Task item: The expected answer is the set of lines in the data below between the line holding "Arginine 8 to tyrosine, with" and the line holding "Biochemist: How does", inclusive, written out exactly.

::: Provided information :::

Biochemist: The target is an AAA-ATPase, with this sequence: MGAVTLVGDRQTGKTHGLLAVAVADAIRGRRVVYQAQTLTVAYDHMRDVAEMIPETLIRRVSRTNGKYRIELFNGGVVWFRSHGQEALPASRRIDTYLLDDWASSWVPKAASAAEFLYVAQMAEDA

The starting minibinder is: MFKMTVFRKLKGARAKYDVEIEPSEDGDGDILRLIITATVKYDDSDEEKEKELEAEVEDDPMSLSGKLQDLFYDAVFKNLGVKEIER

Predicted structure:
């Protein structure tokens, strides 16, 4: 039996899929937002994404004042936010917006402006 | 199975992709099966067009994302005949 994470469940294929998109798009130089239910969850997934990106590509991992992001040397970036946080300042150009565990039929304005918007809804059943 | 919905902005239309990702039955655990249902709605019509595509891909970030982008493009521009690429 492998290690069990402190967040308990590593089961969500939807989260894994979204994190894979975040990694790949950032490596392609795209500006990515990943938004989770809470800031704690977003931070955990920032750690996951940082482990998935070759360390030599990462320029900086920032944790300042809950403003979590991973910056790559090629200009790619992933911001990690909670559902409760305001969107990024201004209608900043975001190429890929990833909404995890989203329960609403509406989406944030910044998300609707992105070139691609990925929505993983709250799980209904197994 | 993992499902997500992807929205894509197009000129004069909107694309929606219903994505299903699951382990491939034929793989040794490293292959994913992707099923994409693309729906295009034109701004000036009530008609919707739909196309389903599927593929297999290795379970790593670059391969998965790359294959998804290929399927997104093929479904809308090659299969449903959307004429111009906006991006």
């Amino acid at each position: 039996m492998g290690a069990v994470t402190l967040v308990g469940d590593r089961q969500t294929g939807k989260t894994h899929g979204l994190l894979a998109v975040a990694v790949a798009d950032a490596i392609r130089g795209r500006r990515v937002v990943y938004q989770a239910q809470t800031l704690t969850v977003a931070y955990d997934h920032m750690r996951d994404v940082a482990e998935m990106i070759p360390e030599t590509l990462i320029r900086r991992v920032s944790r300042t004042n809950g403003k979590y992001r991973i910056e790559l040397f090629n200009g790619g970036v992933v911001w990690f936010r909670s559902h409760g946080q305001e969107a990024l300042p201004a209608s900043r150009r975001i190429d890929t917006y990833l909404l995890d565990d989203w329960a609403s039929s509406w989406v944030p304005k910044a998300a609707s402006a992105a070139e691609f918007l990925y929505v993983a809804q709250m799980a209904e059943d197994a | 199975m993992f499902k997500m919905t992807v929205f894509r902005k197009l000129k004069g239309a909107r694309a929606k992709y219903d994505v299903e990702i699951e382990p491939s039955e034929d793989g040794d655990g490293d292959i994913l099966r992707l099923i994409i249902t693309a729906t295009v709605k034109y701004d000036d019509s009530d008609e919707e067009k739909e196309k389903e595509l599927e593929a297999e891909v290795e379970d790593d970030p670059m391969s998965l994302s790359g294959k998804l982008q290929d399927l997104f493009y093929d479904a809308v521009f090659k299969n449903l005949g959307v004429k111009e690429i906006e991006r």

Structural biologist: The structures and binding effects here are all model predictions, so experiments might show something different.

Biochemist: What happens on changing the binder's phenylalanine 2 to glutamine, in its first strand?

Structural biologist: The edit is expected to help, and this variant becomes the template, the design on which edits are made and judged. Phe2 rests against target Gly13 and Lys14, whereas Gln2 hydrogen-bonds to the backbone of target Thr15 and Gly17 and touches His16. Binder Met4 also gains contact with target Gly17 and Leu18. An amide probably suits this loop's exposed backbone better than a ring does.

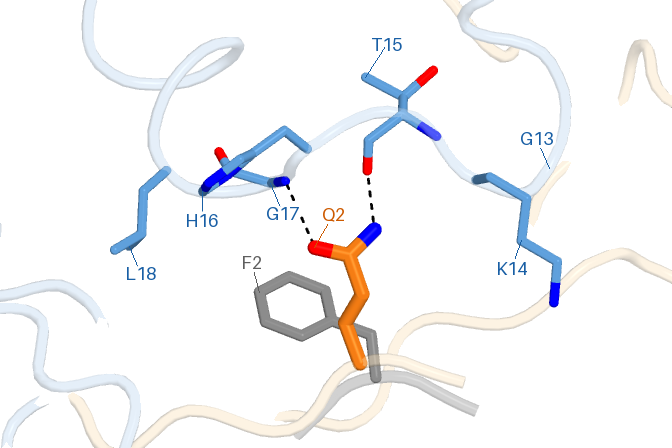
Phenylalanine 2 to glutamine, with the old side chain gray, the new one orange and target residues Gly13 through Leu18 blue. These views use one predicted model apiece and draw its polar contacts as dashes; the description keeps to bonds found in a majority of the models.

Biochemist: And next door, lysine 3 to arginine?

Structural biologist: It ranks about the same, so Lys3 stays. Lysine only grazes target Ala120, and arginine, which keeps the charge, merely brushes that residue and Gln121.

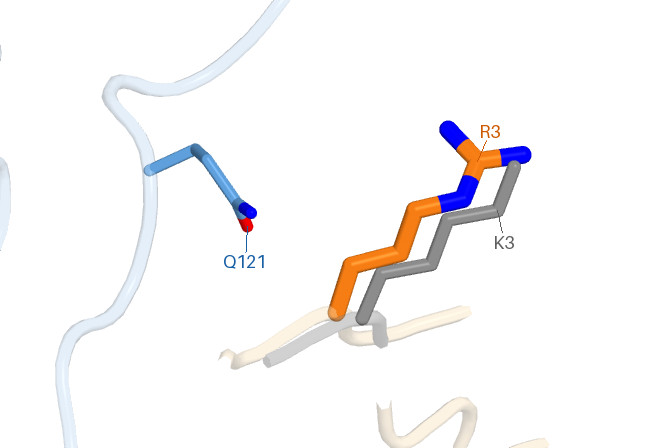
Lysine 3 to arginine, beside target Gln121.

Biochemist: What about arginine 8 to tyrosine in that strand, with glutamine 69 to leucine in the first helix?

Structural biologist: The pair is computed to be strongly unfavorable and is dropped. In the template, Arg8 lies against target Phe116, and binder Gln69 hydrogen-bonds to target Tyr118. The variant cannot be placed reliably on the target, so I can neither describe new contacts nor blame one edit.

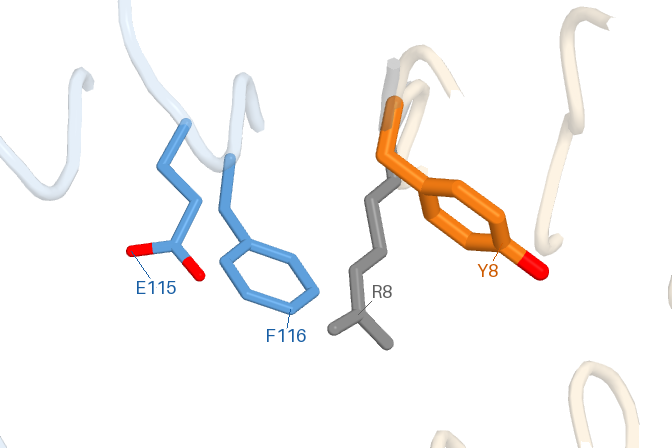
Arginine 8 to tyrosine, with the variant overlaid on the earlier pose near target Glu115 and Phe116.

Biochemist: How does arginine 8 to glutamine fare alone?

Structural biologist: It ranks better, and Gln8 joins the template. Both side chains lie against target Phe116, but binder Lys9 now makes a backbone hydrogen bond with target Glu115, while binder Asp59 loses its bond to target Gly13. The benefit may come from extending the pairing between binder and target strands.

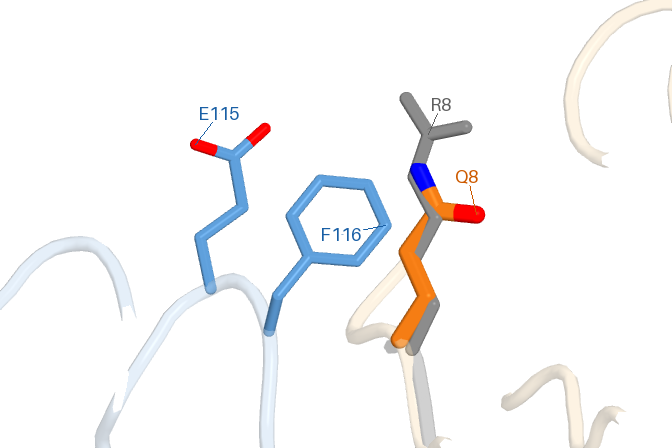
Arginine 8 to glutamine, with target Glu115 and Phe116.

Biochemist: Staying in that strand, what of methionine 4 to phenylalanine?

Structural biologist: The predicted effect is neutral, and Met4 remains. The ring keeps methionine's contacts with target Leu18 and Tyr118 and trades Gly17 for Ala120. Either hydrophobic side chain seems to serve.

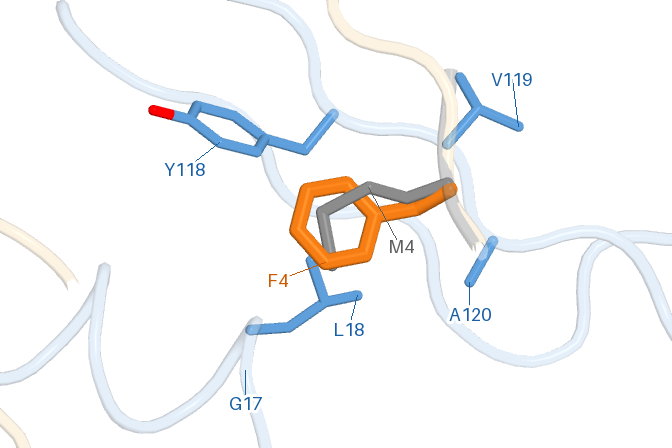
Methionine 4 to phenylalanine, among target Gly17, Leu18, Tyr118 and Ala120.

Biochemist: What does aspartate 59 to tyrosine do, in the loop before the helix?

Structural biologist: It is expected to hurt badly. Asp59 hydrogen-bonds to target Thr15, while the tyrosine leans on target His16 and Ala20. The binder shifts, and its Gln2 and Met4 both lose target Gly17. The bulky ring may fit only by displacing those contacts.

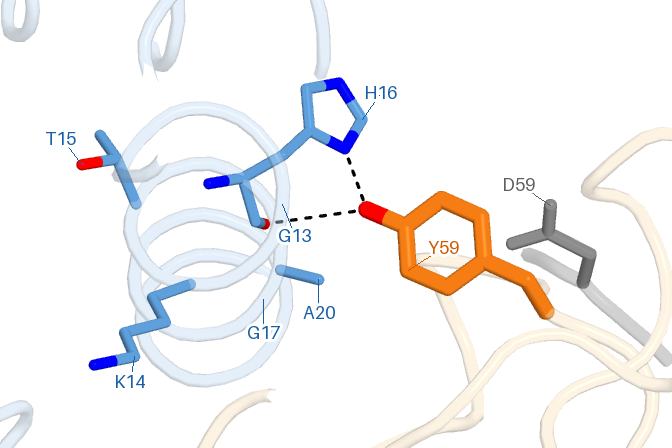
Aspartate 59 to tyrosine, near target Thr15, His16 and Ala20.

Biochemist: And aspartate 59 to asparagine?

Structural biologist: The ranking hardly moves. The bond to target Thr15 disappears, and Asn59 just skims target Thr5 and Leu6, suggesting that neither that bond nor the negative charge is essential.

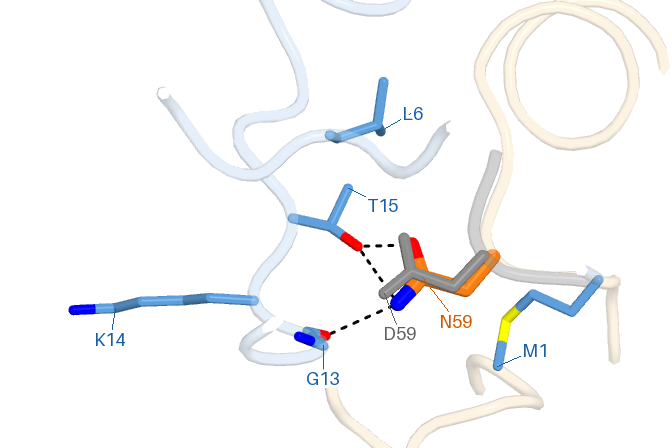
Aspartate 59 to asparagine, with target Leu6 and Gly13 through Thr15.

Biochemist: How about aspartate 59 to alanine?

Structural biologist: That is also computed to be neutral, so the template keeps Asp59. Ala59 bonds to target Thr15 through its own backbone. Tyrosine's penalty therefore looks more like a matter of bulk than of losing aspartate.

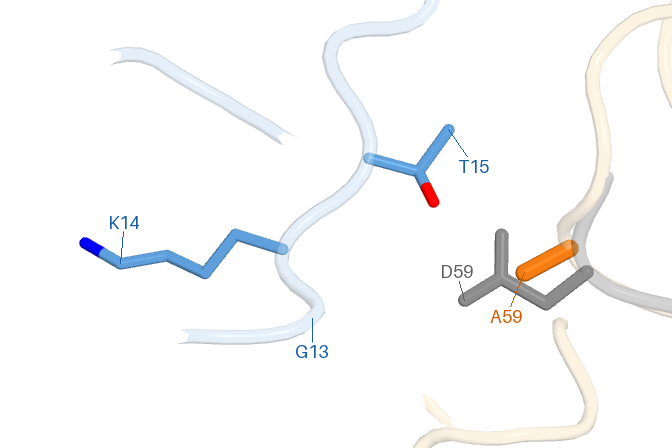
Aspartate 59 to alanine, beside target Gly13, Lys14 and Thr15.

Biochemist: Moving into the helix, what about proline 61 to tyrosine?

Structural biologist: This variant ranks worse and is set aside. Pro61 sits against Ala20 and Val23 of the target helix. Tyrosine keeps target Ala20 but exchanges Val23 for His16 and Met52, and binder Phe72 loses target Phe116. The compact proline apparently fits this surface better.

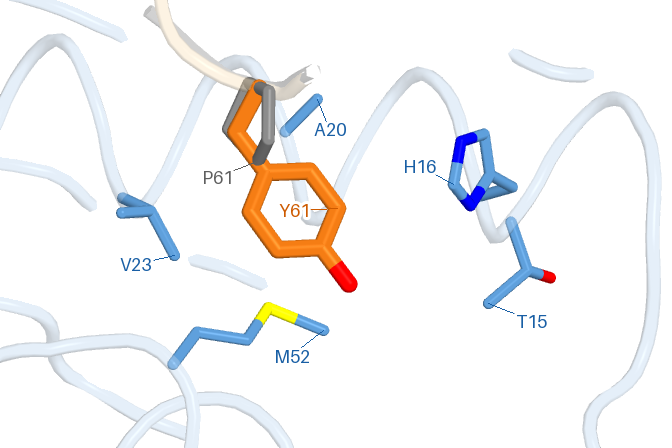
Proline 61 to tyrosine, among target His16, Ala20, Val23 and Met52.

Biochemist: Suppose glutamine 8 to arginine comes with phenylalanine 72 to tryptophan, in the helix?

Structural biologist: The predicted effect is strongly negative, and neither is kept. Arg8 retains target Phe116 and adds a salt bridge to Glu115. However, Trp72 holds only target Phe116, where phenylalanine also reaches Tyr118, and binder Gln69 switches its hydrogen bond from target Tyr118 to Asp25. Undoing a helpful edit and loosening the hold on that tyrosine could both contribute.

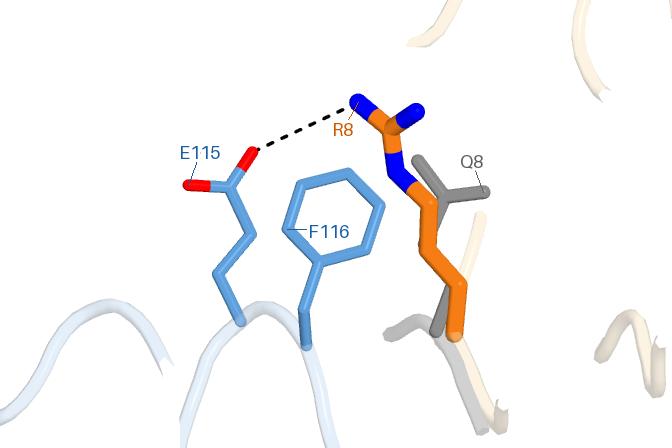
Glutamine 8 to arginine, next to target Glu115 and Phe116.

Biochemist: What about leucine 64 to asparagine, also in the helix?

:::

Output below:
Arginine 8 to tyrosine, with the variant overlaid on the earlier pose near target Glu115 and Phe116.

Biochemist: How does arginine 8 to glutamine fare alone?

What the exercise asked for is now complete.